American Diversified Suggested Diversification Pairs
Pair trading is one of the very effective strategies used by professional day traders and hedge funds capitalizing on short-time and mid-term market inefficiencies. The approach is based on the fact that the ratio of prices of two correlating shares is long-term stable and oscillates around the average value. If the correlation ratio comes outside the common area, you can speculate with a high success rate that the ratio will return to the mean value and collect a profit.
The effect of pair diversification on risk is to reduce it, but we should note this doesn't apply to all risk types. When we trade pairs against American Diversified as a counterpart, there is always some inherent risk that will never be diversified away no matter what. This volatility limits the effect of tactical diversification using pair trading. American Diversified's systematic risk is the inherent uncertainty of the entire market, and therefore cannot be mitigated even by pair-trading it against the equity that is not highly correlated to it. On the other hand, American Diversified's unsystematic risk describes the types of risk that we can protect against, at least to some degree, by selecting a matching pair that is not perfectly correlated to American Diversified Holdings.

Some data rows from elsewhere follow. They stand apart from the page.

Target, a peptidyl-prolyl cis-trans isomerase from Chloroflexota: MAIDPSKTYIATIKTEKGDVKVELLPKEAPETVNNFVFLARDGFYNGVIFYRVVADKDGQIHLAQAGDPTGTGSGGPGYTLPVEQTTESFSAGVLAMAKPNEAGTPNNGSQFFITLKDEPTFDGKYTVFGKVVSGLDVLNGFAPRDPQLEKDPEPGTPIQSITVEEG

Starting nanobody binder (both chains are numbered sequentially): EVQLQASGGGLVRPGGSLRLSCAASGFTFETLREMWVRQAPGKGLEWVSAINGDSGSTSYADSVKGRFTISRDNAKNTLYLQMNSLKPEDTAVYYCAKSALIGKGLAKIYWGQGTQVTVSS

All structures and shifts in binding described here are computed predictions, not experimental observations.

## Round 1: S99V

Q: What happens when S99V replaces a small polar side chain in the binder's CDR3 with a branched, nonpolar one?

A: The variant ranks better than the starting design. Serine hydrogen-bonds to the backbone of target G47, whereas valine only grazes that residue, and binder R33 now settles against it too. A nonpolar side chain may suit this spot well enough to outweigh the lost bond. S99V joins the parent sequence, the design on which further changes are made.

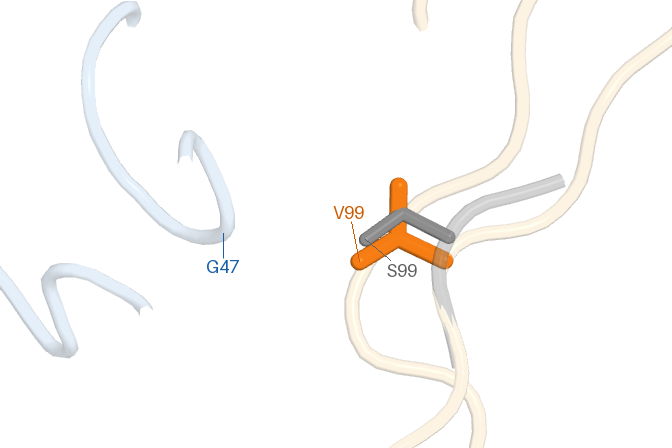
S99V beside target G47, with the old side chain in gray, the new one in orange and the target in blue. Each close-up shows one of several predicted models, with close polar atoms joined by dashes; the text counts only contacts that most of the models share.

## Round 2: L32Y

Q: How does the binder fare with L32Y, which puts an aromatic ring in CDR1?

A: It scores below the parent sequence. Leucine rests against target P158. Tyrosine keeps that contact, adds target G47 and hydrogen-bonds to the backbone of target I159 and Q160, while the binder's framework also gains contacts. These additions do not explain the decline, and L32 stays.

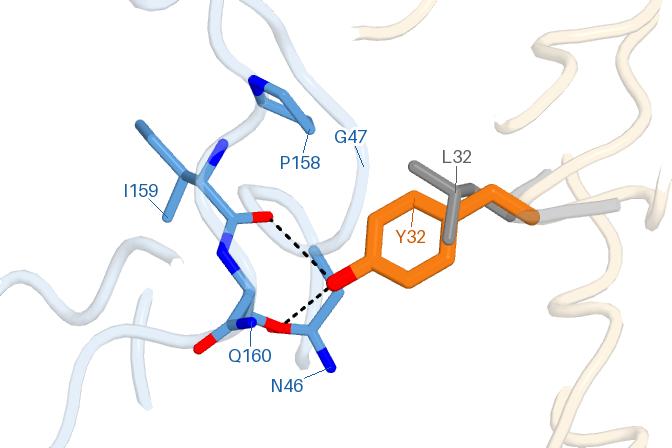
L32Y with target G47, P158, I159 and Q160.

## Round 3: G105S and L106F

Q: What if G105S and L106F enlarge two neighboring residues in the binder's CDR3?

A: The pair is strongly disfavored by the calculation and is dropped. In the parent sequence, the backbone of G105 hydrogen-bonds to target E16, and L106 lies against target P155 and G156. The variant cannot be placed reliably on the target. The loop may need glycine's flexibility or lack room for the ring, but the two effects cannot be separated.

Complementary Tools for American Pink Sheet analysis
When running American Diversified's price analysis, check to measure American Diversified's market volatility, profitability, liquidity, solvency, efficiency, growth potential, financial leverage, and other vital indicators. We have many different tools that can be utilized to determine how healthy American Diversified is operating at the current time. Most of American Diversified's value examination focuses on studying past and present price action to predict the probability of American Diversified's future price movements. You can analyze the entity against its peers and the financial market as a whole to determine factors that move American Diversified's price. Additionally, you may evaluate how the addition of American Diversified to your portfolios can decrease your overall portfolio volatility.